Make sure the URL points directly to the image file itself. Some hosting or file sharing services like Google Drive, Dropbox, or OneDrive will provide you with a sharing link, but this will not work since the link connects to a web app, not the image data directly.

 

2. Required Format for Background Images

Your background image should be all of the following:

  • .jpg or .png format
  • Stretched as an ‘equirectangular’ projection
  • Not too big! Large images can take a long time to load. Consider resizing your image to 4096×2048 to start.
  • width should be 2x height
  • Width and height should be a ‘power of two’ e.g. 1024, 2048, 4096, etc. It’s not strictly necessary, but it helps speed up loading times for your scene.

About Equirectangular Projections

This is a common ‘stretched’ format that is created by 360 cameras, like the Ricoh Theta S, for example. It looks like an extreme panorama. If you try to use a flat image as a background instead, it will look pretty weird. But maybe that’s what you want!

 

If you don’t have a 360 camera handy, you can find CC-licensed images on the web. Try searching Flickr with the advanced search parameters for Creative Commons and panorama images enabled.
Also, you can hand-draw equirectangular backgrounds with a special perspective grid as a guide! Check out this article for ideas.

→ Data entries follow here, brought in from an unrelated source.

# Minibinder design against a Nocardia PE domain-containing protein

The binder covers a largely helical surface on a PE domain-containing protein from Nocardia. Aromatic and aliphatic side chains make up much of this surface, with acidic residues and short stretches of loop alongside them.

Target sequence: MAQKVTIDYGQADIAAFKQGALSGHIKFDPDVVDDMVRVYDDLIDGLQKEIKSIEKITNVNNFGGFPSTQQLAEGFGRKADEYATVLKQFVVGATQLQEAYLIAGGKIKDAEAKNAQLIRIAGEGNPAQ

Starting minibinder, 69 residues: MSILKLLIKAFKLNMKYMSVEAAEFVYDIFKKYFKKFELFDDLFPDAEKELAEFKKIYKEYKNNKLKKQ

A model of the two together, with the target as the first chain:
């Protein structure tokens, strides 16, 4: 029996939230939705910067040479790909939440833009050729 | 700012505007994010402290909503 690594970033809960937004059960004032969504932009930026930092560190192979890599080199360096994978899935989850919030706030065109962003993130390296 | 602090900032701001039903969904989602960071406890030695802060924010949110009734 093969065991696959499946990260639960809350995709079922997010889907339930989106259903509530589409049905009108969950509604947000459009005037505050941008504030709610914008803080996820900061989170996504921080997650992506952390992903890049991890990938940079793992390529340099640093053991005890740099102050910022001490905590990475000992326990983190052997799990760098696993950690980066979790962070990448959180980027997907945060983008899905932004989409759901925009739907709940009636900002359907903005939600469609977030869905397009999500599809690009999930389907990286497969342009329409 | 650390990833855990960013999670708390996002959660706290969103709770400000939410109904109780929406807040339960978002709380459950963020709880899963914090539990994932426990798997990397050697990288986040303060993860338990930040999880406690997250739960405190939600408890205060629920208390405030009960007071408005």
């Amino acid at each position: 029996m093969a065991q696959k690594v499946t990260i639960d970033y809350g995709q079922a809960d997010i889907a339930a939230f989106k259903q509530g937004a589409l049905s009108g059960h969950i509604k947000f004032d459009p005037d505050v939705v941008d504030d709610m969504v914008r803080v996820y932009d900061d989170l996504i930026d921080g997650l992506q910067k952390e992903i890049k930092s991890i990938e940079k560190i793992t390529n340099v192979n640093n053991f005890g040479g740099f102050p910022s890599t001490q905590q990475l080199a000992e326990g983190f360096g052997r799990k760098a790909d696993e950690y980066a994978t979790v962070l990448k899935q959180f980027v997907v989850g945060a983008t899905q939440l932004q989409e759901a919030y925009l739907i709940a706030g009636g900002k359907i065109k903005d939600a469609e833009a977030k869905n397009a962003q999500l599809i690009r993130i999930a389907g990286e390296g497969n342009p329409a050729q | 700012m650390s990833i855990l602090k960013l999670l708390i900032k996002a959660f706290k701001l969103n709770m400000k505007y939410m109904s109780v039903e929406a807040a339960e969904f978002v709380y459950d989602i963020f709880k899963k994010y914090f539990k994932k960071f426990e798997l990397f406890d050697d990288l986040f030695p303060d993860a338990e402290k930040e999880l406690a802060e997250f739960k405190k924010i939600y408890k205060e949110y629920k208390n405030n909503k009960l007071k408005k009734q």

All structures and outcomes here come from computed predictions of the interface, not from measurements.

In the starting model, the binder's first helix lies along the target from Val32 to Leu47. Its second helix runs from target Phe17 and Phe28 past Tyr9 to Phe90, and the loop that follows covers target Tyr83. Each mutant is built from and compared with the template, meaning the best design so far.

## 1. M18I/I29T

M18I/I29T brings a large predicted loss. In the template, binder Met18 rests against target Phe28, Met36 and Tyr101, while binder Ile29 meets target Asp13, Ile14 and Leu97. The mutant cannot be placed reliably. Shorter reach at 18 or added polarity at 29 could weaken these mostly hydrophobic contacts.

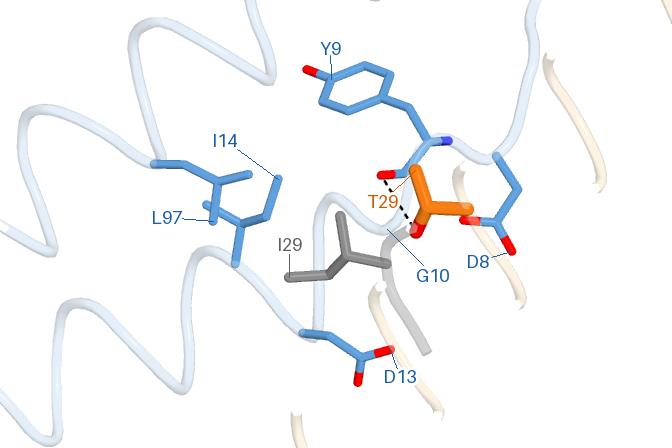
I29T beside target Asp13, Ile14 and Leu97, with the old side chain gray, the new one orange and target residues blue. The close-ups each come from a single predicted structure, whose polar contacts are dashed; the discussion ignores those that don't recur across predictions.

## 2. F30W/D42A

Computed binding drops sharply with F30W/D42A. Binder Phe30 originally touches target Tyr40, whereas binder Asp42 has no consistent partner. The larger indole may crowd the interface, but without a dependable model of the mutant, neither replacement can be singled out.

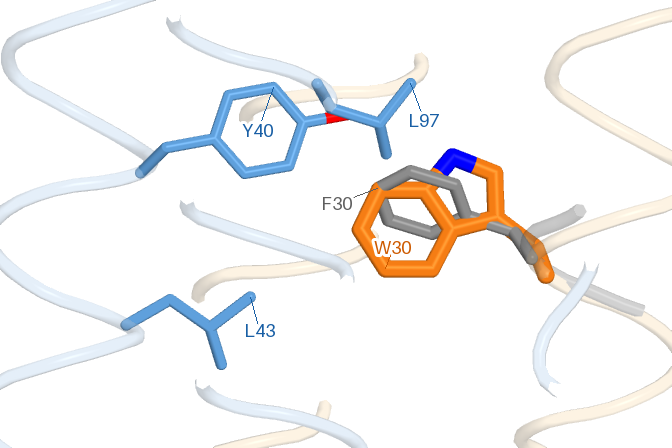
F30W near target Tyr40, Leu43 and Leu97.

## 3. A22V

3. Advanced: Multiple Backgrounds (Layers)

You can install multiple backgrounds in a passage, as separate layers. The ‘inner’ backgrounds need to have transparent areas to let the ‘outer’ backgrounds show through. You also need to specify different distances for your backgrounds, to define the order in which they are layered.

As an example, try adding the following code to the same passage where you added the practice background:

{"distance":800}((http://samesimilar.com/reach/demo-media/shapes.png))
Notice the “option” prepended to the background link. The syntax and usage of the option prefix will be explained in greater detail later. There are many options you can apply to links, panels and images, to customize their appearance.

If you download and look at the shapes.png file on its own, you’ll notice that it is mostly transparent, with a few shapes spread out. This will let it layer nicely on top of the photographic background.

By default, backgrounds are added at a “distance” of 1000. Background layers with a lower distance will render on top of layers with a higher distance. By comparison, link and text panels are at a default “distance” of 1 (approximately like 1m in virtual distance).

The shapes.png file demonstrates another way to create equirectangular backgrounds. It was modelled and rendered in Blender using the Cycles rendering engine, with the camera set to Equirectangular mode. You can find out more in the Blender documentation here.